◆ **Work instructions**
Exactly reproduce all the records, keeping pictures out of the copy.
_____
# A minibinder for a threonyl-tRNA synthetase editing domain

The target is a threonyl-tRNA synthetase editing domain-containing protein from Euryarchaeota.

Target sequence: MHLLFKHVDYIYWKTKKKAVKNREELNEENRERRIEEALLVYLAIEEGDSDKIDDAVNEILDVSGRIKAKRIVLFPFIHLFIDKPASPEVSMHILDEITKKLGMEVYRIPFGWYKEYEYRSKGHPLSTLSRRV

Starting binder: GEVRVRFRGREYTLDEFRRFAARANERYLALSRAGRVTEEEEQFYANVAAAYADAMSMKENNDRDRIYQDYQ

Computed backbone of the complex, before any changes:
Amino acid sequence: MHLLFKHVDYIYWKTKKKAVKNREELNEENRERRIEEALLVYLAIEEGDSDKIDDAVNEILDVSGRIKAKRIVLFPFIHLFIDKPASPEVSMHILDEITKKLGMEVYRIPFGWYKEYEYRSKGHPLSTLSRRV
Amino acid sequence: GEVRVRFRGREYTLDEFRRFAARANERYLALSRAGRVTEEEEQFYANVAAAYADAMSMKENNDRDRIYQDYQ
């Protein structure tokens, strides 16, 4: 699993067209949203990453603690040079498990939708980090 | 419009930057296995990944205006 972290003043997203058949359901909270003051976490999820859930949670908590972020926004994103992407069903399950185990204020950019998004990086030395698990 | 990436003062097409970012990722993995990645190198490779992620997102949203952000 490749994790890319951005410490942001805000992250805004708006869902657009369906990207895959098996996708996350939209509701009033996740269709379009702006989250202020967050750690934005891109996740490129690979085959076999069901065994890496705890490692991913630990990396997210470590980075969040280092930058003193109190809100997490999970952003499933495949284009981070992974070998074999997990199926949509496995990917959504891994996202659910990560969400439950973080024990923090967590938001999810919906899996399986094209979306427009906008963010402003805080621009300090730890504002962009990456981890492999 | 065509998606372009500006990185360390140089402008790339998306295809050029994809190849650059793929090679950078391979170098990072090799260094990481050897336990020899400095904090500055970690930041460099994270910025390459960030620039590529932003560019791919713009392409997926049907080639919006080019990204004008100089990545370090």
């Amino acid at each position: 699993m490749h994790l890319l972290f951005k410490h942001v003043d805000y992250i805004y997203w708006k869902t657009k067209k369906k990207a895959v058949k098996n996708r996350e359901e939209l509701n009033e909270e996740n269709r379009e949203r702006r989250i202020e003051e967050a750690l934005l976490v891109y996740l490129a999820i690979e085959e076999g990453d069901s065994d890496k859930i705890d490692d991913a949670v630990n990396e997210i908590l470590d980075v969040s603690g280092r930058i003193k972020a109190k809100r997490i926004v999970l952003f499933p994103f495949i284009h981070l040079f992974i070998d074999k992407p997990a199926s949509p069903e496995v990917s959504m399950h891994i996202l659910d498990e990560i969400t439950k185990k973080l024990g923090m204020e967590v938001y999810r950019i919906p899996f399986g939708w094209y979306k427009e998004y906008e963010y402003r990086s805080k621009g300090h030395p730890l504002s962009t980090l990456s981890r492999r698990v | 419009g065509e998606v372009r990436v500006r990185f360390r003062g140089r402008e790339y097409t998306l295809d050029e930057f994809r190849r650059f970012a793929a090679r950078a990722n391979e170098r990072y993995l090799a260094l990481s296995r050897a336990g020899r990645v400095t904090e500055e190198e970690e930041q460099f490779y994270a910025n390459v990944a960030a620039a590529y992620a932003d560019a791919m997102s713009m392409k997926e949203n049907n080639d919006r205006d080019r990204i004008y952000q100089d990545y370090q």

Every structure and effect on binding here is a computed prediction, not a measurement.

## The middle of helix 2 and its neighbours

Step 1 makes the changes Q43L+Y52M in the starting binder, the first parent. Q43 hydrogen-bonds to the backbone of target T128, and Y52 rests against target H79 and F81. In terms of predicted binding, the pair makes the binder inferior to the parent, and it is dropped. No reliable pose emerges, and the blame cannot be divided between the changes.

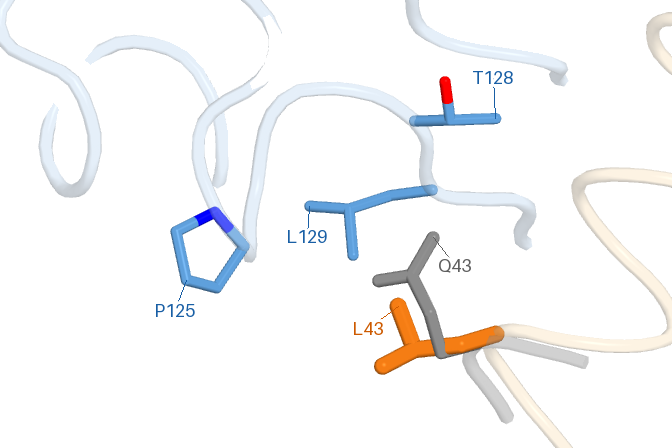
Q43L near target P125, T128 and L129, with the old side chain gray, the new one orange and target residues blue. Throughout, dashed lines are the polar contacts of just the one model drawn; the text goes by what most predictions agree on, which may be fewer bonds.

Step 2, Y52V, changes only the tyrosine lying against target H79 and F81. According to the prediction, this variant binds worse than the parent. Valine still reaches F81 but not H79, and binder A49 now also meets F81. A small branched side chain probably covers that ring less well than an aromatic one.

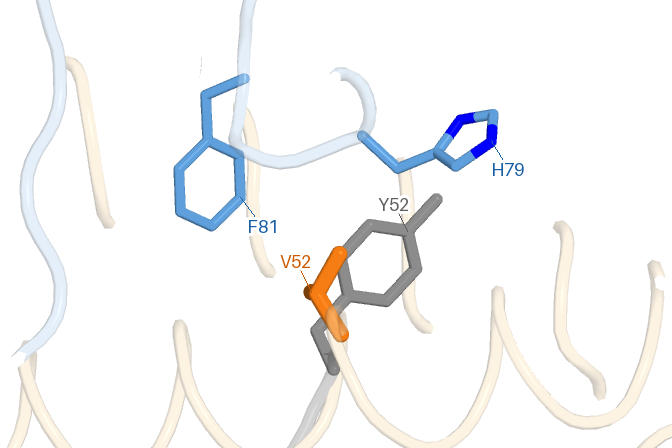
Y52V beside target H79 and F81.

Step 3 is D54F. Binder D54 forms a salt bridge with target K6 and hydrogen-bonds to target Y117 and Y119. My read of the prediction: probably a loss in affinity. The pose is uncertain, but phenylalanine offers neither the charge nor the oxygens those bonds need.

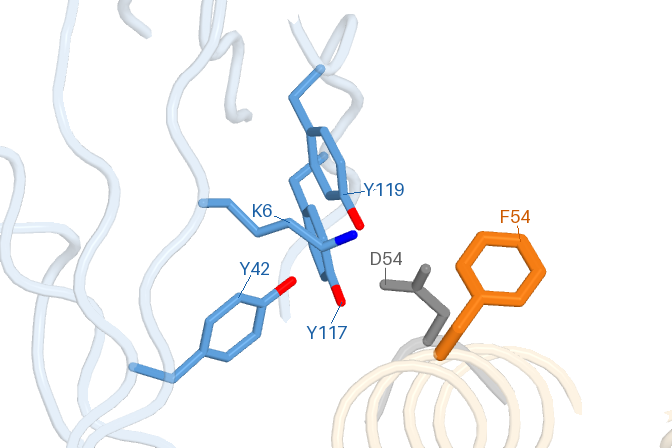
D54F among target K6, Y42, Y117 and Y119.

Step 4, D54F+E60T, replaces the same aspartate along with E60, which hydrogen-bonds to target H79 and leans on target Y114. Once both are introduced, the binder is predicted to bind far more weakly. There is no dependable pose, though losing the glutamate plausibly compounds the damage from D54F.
_____
◆ **Task response**
# A minibinder for a threonyl-tRNA synthetase editing domain

The target is a threonyl-tRNA synthetase editing domain-containing protein from Euryarchaeota.

Target sequence: MHLLFKHVDYIYWKTKKKAVKNREELNEENRERRIEEALLVYLAIEEGDSDKIDDAVNEILDVSGRIKAKRIVLFPFIHLFIDKPASPEVSMHILDEITKKLGMEVYRIPFGWYKEYEYRSKGHPLSTLSRRV

Starting binder: GEVRVRFRGREYTLDEFRRFAARANERYLALSRAGRVTEEEEQFYANVAAAYADAMSMKENNDRDRIYQDYQ

Computed backbone of the complex, before any changes:
Amino acid sequence: MHLLFKHVDYIYWKTKKKAVKNREELNEENRERRIEEALLVYLAIEEGDSDKIDDAVNEILDVSGRIKAKRIVLFPFIHLFIDKPASPEVSMHILDEITKKLGMEVYRIPFGWYKEYEYRSKGHPLSTLSRRV
Amino acid sequence: GEVRVRFRGREYTLDEFRRFAARANERYLALSRAGRVTEEEEQFYANVAAAYADAMSMKENNDRDRIYQDYQ
């Protein structure tokens, strides 16, 4: 699993067209949203990453603690040079498990939708980090 | 419009930057296995990944205006 972290003043997203058949359901909270003051976490999820859930949670908590972020926004994103992407069903399950185990204020950019998004990086030395698990 | 990436003062097409970012990722993995990645190198490779992620997102949203952000 490749994790890319951005410490942001805000992250805004708006869902657009369906990207895959098996996708996350939209509701009033996740269709379009702006989250202020967050750690934005891109996740490129690979085959076999069901065994890496705890490692991913630990990396997210470590980075969040280092930058003193109190809100997490999970952003499933495949284009981070992974070998074999997990199926949509496995990917959504891994996202659910990560969400439950973080024990923090967590938001999810919906899996399986094209979306427009906008963010402003805080621009300090730890504002962009990456981890492999 | 065509998606372009500006990185360390140089402008790339998306295809050029994809190849650059793929090679950078391979170098990072090799260094990481050897336990020899400095904090500055970690930041460099994270910025390459960030620039590529932003560019791919713009392409997926049907080639919006080019990204004008100089990545370090």
């Amino acid at each position: 699993m490749h994790l890319l972290f951005k410490h942001v003043d805000y992250i805004y997203w708006k869902t657009k067209k369906k990207a895959v058949k098996n996708r996350e359901e939209l509701n009033e909270e996740n269709r379009e949203r702006r989250i202020e003051e967050a750690l934005l976490v891109y996740l490129a999820i690979e085959e076999g990453d069901s065994d890496k859930i705890d490692d991913a949670v630990n990396e997210i908590l470590d980075v969040s603690g280092r930058i003193k972020a109190k809100r997490i926004v999970l952003f499933p994103f495949i284009h981070l040079f992974i070998d074999k992407p997990a199926s949509p069903e496995v990917s959504m399950h891994i996202l659910d498990e990560i969400t439950k185990k973080l024990g923090m204020e967590v938001y999810r950019i919906p899996f399986g939708w094209y979306k427009e998004y906008e963010y402003r990086s805080k621009g300090h030395p730890l504002s962009t980090l990456s981890r492999r698990v | 419009g065509e998606v372009r990436v500006r990185f360390r003062g140089r402008e790339y097409t998306l295809d050029e930057f994809r190849r650059f970012a793929a090679r950078a990722n391979e170098r990072y993995l090799a260094l990481s296995r050897a336990g020899r990645v400095t904090e500055e190198e970690e930041q460099f490779y994270a910025n390459v990944a960030a620039a590529y992620a932003d560019a791919m997102s713009m392409k997926e949203n049907n080639d919006r205006d080019r990204i004008y952000q100089d990545y370090q």

Every structure and effect on binding here is a computed prediction, not a measurement.

## The middle of helix 2 and its neighbours

Step 1 makes the changes Q43L+Y52M in the starting binder, the first parent. Q43 hydrogen-bonds to the backbone of target T128, and Y52 rests against target H79 and F81. In terms of predicted binding, the pair makes the binder inferior to the parent, and it is dropped. No reliable pose emerges, and the blame cannot be divided between the changes.

Q43L near target P125, T128 and L129, with the old side chain gray, the new one orange and target residues blue. Throughout, dashed lines are the polar contacts of just the one model drawn; the text goes by what most predictions agree on, which may be fewer bonds.

Step 2, Y52V, changes only the tyrosine lying against target H79 and F81. According to the prediction, this variant binds worse than the parent. Valine still reaches F81 but not H79, and binder A49 now also meets F81. A small branched side chain probably covers that ring less well than an aromatic one.

Y52V beside target H79 and F81.

Step 3 is D54F. Binder D54 forms a salt bridge with target K6 and hydrogen-bonds to target Y117 and Y119. My read of the prediction: probably a loss in affinity. The pose is uncertain, but phenylalanine offers neither the charge nor the oxygens those bonds need.

D54F among target K6, Y42, Y117 and Y119.

Step 4, D54F+E60T, replaces the same aspartate along with E60, which hydrogen-bonds to target H79 and leans on target Y114. Once both are introduced, the binder is predicted to bind far more weakly. There is no dependable pose, though losing the glutamate plausibly compounds the damage from D54F.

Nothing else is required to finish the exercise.